When PowerShell fails to recognize network storage volumes, you have encountered one of PowerShell’s most common storage-related problems. In some cases, a native PowerShell cmdlet may refuse to acknowledge a volume’s existence. In other cases, you may find that you can’t access a particular volume during a PowerShell session.
To give you a more concrete example, I have a network volume mapped to Q:. I use this volume every day and know for sure it is healthy. Even so, check out the screen capture (Figure 1) of a PowerShell session. When a PowerShell cmdlet attempted to access the volume, it returned the error, “No MSFT_Volume objects found with property 'DriveLetter' equal to 'Q'. Verify the value of the property and retry.”
PowerShell does not acknowledge the existence of a network volume.
Incidentally, this is a standard error message that can be returned by a variety of cmdlets. You will also notice in Figure 1 that entering the drive letter caused PowerShell to return the error, “Cannot find drive. A drive with the name ‘Q’ does not exist.” However, as you can see from the File Explorer window, the volume Q: clearly does exist.
The Cause of the PowerShell Error
So, why does this happen? The problem partly stems from the fact that the PowerShell session shown in Figure 1 was running in an elevated session.
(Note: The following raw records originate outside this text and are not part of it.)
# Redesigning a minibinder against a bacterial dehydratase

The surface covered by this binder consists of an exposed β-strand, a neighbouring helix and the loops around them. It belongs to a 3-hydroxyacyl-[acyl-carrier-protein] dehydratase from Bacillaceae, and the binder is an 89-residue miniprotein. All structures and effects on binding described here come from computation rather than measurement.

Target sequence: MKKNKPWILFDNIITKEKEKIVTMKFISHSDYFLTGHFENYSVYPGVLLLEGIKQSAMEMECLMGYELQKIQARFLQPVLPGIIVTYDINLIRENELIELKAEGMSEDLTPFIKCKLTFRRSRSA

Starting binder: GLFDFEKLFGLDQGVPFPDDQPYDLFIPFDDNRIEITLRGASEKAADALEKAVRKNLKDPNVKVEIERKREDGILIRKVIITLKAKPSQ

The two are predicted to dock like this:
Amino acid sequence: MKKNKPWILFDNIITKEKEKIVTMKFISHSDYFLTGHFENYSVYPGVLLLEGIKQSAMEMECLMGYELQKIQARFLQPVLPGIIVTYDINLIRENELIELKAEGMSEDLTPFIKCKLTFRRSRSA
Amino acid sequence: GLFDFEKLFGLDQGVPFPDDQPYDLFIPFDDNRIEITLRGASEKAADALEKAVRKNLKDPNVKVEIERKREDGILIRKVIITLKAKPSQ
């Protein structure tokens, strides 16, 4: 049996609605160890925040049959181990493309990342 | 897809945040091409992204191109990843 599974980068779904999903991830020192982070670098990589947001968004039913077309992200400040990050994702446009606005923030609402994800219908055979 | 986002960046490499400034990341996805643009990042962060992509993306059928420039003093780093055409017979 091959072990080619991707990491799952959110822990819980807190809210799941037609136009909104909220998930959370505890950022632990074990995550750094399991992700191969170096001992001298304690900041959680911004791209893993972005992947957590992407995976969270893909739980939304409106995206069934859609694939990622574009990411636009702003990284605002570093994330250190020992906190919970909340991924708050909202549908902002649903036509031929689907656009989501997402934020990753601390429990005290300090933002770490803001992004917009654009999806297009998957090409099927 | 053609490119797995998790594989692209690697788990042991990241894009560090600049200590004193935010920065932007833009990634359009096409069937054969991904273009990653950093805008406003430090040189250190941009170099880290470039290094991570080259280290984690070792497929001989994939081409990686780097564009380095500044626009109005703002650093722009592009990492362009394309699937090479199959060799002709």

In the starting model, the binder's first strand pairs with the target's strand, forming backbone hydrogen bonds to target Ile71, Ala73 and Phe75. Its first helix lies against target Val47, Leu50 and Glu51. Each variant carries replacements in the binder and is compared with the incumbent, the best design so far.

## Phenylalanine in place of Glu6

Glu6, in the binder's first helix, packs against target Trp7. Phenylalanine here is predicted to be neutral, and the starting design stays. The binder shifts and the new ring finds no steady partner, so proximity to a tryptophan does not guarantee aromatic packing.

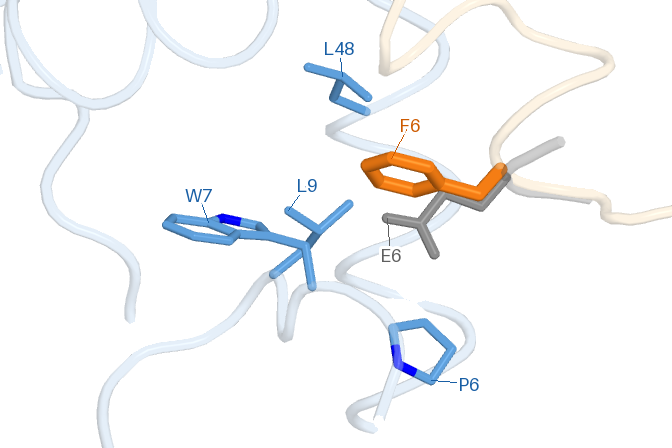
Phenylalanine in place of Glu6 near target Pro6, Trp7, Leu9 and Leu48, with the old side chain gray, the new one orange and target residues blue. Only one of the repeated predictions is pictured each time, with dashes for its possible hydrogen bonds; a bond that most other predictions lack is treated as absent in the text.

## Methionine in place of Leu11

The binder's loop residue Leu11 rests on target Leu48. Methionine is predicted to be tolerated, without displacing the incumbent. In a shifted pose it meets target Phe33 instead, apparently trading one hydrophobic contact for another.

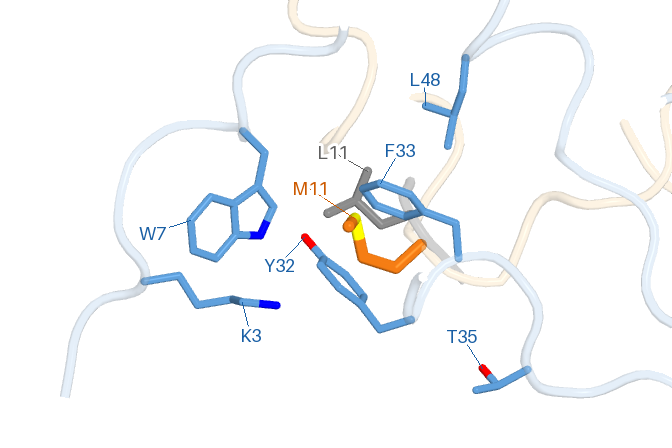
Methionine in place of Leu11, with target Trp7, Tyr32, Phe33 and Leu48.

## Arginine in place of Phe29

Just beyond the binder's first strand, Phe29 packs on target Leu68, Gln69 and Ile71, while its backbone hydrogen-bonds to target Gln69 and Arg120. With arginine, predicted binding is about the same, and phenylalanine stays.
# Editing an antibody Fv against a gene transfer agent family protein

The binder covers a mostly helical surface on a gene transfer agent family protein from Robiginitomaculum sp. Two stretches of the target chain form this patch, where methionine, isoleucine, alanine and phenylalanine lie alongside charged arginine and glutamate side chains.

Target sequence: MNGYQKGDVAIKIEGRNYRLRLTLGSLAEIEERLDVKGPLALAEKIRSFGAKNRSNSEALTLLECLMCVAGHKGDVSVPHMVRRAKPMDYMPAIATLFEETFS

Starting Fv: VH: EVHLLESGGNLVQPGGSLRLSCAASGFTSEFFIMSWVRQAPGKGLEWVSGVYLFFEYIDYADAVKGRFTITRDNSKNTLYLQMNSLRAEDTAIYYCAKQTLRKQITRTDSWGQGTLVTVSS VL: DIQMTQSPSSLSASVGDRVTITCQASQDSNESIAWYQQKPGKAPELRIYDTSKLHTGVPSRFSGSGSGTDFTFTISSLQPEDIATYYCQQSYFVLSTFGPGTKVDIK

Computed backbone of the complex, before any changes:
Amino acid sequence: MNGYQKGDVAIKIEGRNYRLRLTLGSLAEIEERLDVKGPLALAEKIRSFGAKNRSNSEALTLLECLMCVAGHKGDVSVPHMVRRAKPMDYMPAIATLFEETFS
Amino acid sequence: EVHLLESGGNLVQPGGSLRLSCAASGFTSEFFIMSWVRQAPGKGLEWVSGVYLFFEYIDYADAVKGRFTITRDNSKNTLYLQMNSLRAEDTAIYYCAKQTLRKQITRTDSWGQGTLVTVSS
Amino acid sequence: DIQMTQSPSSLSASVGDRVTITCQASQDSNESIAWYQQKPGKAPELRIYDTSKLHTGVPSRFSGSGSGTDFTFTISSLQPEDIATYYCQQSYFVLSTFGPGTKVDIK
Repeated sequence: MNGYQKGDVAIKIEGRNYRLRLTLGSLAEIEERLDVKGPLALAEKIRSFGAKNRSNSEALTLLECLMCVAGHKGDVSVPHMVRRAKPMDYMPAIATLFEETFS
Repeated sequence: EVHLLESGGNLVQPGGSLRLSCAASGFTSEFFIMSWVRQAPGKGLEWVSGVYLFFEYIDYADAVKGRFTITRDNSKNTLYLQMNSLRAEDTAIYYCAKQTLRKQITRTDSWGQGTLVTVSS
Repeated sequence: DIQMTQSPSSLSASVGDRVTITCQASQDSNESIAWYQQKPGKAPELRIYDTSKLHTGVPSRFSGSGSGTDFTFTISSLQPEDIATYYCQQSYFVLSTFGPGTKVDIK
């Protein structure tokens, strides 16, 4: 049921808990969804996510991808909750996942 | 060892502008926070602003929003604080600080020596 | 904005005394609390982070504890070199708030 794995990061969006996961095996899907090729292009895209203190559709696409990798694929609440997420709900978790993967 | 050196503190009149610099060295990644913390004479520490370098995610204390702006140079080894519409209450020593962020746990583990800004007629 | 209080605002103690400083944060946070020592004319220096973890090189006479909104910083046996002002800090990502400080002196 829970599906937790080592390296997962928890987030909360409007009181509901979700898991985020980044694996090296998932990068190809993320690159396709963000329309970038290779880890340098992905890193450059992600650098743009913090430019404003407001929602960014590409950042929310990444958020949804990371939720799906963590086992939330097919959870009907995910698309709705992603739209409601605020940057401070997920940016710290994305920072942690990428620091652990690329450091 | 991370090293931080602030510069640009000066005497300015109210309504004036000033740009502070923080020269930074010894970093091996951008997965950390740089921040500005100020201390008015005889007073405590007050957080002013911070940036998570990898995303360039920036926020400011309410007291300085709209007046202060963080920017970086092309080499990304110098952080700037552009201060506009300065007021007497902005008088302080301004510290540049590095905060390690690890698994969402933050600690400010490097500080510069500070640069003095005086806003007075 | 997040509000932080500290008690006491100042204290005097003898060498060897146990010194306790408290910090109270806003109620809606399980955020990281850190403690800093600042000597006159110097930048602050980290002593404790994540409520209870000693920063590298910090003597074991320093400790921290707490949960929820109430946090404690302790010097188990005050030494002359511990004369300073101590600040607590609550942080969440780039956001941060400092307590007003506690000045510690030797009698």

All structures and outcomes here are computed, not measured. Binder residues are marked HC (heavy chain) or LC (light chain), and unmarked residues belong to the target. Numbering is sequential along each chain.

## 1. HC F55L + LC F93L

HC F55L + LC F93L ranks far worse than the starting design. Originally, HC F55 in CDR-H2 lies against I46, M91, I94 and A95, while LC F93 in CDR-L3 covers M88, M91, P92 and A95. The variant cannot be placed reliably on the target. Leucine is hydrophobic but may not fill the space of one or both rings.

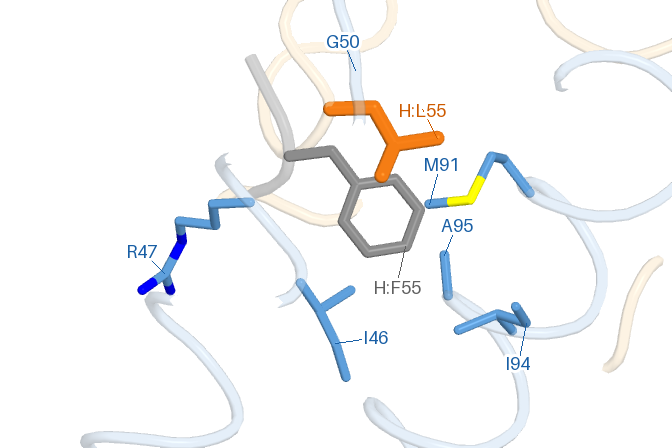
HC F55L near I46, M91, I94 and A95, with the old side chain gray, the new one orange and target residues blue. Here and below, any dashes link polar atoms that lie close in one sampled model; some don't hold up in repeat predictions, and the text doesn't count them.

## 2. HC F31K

If I repeat the commands in a non-elevated window, the Get-VolumeCorruptionCount cmdlet still fails, but PowerShell at least acknowledges the network volume’s existence. You can see what this looks like in Figure 2.
Running a non-elevated PowerShell session makes a difference.
The reason why both screen captures display the “No MSFT_Volume found with property ‘DriveLetter’” error message is that some PowerShell cmdlets simply do not work with network volumes. The Get-VolumeCorruptionCount cmdlet is an example of such a command.
According to Microsoft, the Get-VolumeCorruptionCount cmdlet is tied to the CHKDSK command. CHKDSK only works on local volumes. If I attempt to run CHKDSK against a network volume, I receive an error message that states Windows cannot check a disk attached through a network, as shown in Figure 3. So, if CHKDSK can’t check a network disk, the Get-VolumeCorruptionCount cmdlet is unable work with a network drive, either.
CHKDSK is not designed to check network disks.
The short explanation of what is happening is that non-administrative PowerShell sessions recognize mapped network drives while elevated PowerShell sessions do not. There are also certain PowerShell cmdlets that do not work with network drives regardless of what type of session they run in, but other cmdlets support network drives (in non-administrative sessions) without issue. The Get-ChildItem cmdlet, for example, works fine with network volumes.
Access Network Volumes From Elevated PowerShell Sessions
This explanation, of course, raises the question of whether you can access a network volume from an elevated PowerShell session. It is possible, but you must jump through an extra hoop to make it happen.
Although PowerShell ignores any previously existing disk mappings, it is not in fact denying you access to the volume. Therefore, the trick to accessing a network volume through PowerShell is to manually map the disk that you want to use. The easiest way to do this is to use the Net Use command.
The Net Use command is a leftover from the days of DOS, so there is no dash between Net and Use like you would normally expect from a PowerShell cmdlet. To use the Net Use command, you will need to enter the drive letter you want to map and the UNC path to the volume that you want to associate with that drive letter. For example, if you wanted to map Q: to \\MyFileServer\Files, then you would use this command:
Net Use Q: \\MyFileServer\Files
Figure 4 demonstrates how I accessed a network drive from an administrative session by using this technique.
I have mapped a network drive in an elevated PowerShell session.